First, universal vouchers expand the pool of students that the public pays for. Let's say that West Egg High School has 100 students, and East Egg Private Academy has 20. After universal vouchers become a thing, five public school students take their vouchers and head for EEPA (five others applied and EEPA refused to take them). At the same time, all 20 EEPA students--who have never set foot in a public school--also sign up to get their vouchers.
So, pre-vouchers, taxpayers were covering the costs for 100 students. After vouchers, the public is footing the bill for 120 students. Costs go up. Arizona opened up universal vouchers, and the vast majority of applicants were families with students already in private school. True in Iowa and Florida, as well.
Second, pro-voucher folks consistently under-estimate what the cost of the program will be (in New Hampshire they were off by over 11,000%). This is puzzling, since the question involved is "If we offer free government money to everyone who homeschools or has a child in private school, how many do you think will take it?" and that doesn't seem like a hard one to figure out.
Universal ESA vouchers like those in Arizona and Florida add a whole other level. Unaccountable voucher dollars disappear into a void, paying for all sorts of extras like big screen TVs and Disney tickets. Meanwhile, we're seeing private schools in places like Des Moines raising tuition costs because vouchers mean they can do it to increase their own revenue (increasing tuition is also a great way to keep Those Peoples' Children out).
This is how a program billed as rescue for poor families becomes an entitlement for wealthy families. And it's a reminder that a voucher pitch claiming that vouchers will somehow save tax dollars is just not true, no matter how many times voucher advocates repeat it.
Looking way down the road, I expect this will lead us to a battle between different flavors of choicers. For those who like vouchers because they are one step on the road to getting government completely out of education, the long term dream is a world in which few or no tax dollars go to education, and families have to scrape together what they can afford on their own. Those folks are going to reach a point where they want to shrink voucher sizes. But for those who like the idea of turning on the state money faucet and flooding private religious (okay, Christian) schools with free tax dollars, voucher shrinkage will be an unwelcome change that they will fight tooth and nail.

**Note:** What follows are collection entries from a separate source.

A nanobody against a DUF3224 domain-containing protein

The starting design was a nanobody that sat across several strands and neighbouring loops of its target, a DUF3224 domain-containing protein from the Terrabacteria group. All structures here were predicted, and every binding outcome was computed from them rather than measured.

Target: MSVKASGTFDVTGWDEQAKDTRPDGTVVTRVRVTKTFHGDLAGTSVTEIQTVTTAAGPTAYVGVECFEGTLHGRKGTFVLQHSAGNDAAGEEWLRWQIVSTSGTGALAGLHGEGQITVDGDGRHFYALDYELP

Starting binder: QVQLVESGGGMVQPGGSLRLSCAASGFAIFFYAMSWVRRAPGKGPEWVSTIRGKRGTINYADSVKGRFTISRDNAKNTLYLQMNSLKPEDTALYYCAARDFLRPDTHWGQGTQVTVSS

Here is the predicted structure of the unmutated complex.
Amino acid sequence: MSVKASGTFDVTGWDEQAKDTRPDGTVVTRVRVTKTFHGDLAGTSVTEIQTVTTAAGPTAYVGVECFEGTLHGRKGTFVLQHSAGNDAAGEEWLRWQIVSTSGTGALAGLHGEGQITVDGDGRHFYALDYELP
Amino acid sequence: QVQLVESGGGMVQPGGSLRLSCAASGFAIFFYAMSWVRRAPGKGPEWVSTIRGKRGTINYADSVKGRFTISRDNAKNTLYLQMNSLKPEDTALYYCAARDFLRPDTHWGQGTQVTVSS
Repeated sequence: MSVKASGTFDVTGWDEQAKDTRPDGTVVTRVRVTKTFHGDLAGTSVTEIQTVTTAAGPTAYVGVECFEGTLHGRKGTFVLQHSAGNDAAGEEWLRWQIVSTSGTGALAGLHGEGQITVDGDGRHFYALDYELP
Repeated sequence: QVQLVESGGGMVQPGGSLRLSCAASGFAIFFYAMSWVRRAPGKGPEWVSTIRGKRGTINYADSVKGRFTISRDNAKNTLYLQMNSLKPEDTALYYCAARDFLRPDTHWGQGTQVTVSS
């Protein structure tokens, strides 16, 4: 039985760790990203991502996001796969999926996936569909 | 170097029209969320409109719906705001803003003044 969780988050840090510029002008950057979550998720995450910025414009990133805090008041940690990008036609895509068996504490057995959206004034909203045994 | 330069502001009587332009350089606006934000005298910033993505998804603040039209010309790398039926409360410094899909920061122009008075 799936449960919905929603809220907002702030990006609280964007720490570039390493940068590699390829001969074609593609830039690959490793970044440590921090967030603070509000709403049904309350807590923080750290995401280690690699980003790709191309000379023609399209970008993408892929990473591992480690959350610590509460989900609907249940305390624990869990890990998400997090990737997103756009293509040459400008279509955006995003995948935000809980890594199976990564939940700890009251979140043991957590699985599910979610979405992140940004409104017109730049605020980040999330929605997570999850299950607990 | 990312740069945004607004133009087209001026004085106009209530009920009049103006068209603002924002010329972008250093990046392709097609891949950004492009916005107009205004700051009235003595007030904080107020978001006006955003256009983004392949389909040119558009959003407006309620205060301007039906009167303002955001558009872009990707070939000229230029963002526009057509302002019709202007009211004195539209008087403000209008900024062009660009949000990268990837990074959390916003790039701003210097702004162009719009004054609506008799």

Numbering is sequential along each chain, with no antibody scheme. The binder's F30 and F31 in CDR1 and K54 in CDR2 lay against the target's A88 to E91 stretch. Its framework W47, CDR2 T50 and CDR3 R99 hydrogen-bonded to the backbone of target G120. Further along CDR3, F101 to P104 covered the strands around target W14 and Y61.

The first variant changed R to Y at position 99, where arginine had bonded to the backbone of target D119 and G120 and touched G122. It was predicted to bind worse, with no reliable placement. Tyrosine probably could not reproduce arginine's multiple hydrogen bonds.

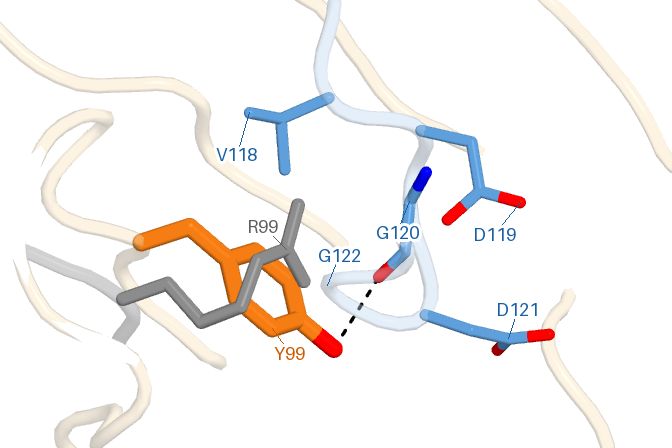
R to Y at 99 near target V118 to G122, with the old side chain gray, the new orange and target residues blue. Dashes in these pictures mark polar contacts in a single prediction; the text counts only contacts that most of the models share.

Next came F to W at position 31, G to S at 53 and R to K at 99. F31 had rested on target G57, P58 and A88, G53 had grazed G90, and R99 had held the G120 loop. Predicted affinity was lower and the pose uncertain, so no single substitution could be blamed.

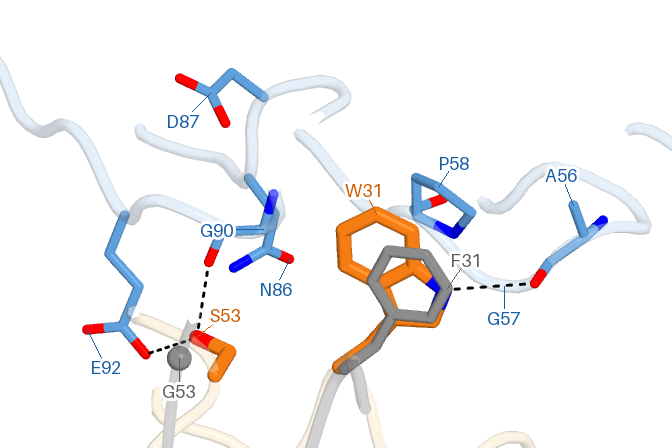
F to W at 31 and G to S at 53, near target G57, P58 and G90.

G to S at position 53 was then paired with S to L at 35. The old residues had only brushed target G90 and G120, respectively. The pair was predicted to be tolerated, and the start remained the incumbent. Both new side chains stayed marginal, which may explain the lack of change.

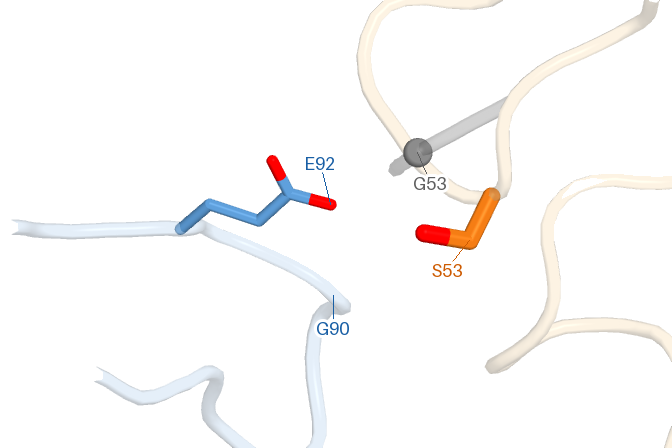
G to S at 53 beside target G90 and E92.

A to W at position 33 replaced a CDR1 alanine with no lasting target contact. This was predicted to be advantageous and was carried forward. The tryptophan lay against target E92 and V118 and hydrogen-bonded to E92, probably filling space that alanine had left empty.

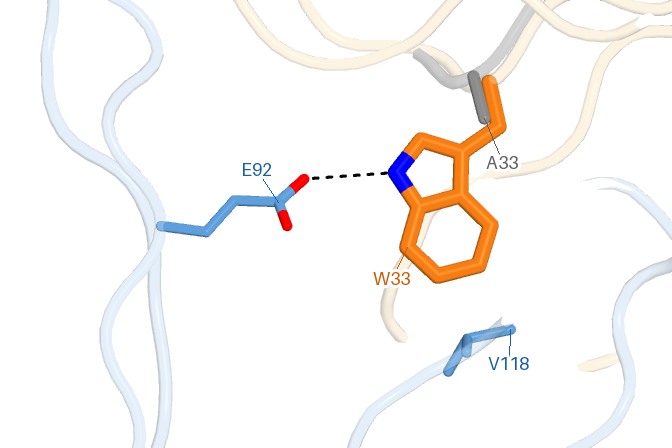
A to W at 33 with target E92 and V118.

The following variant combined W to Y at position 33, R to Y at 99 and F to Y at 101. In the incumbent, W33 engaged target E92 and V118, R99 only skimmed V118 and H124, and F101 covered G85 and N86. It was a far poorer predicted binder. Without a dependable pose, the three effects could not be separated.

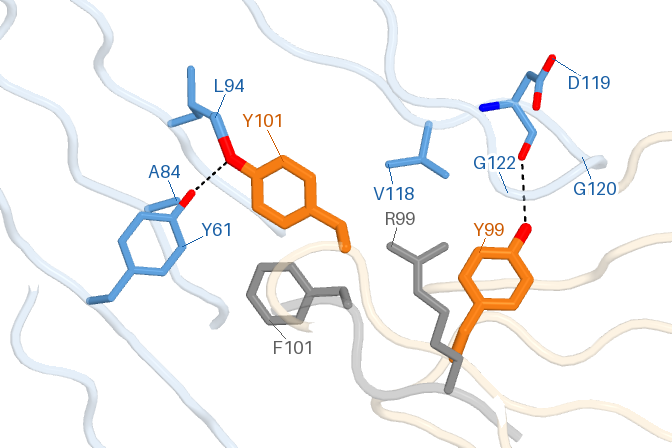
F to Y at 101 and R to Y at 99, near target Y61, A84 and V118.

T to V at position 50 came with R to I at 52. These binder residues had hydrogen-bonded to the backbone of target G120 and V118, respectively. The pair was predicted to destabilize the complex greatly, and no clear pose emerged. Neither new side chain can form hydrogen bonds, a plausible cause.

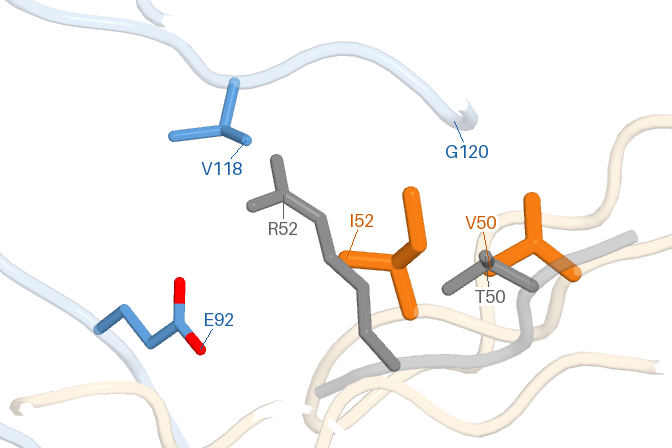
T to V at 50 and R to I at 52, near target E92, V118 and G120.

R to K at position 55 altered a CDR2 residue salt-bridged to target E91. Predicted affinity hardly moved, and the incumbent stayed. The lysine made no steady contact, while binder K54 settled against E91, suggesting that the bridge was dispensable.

That's some years away, but we've seen previews. Croydon, NH, had a true voucher program that paid full tuition to send any student to the school of their family's choice, public or private. It was expensive, so the local Libertarians tried to scuttle it by reducing the money by half.
But that's further down the road. Right now we are on track to see more Arizona-style financial issues for states that decide to go all in on vouchers for everybody. If states are smart enough to pay attention, the lessons are there. Voucher programs inevitably grow, as advocates and legislators (but never the actual voters) try to open the money faucet wider, and as the programs grow, they become increasingly expensive.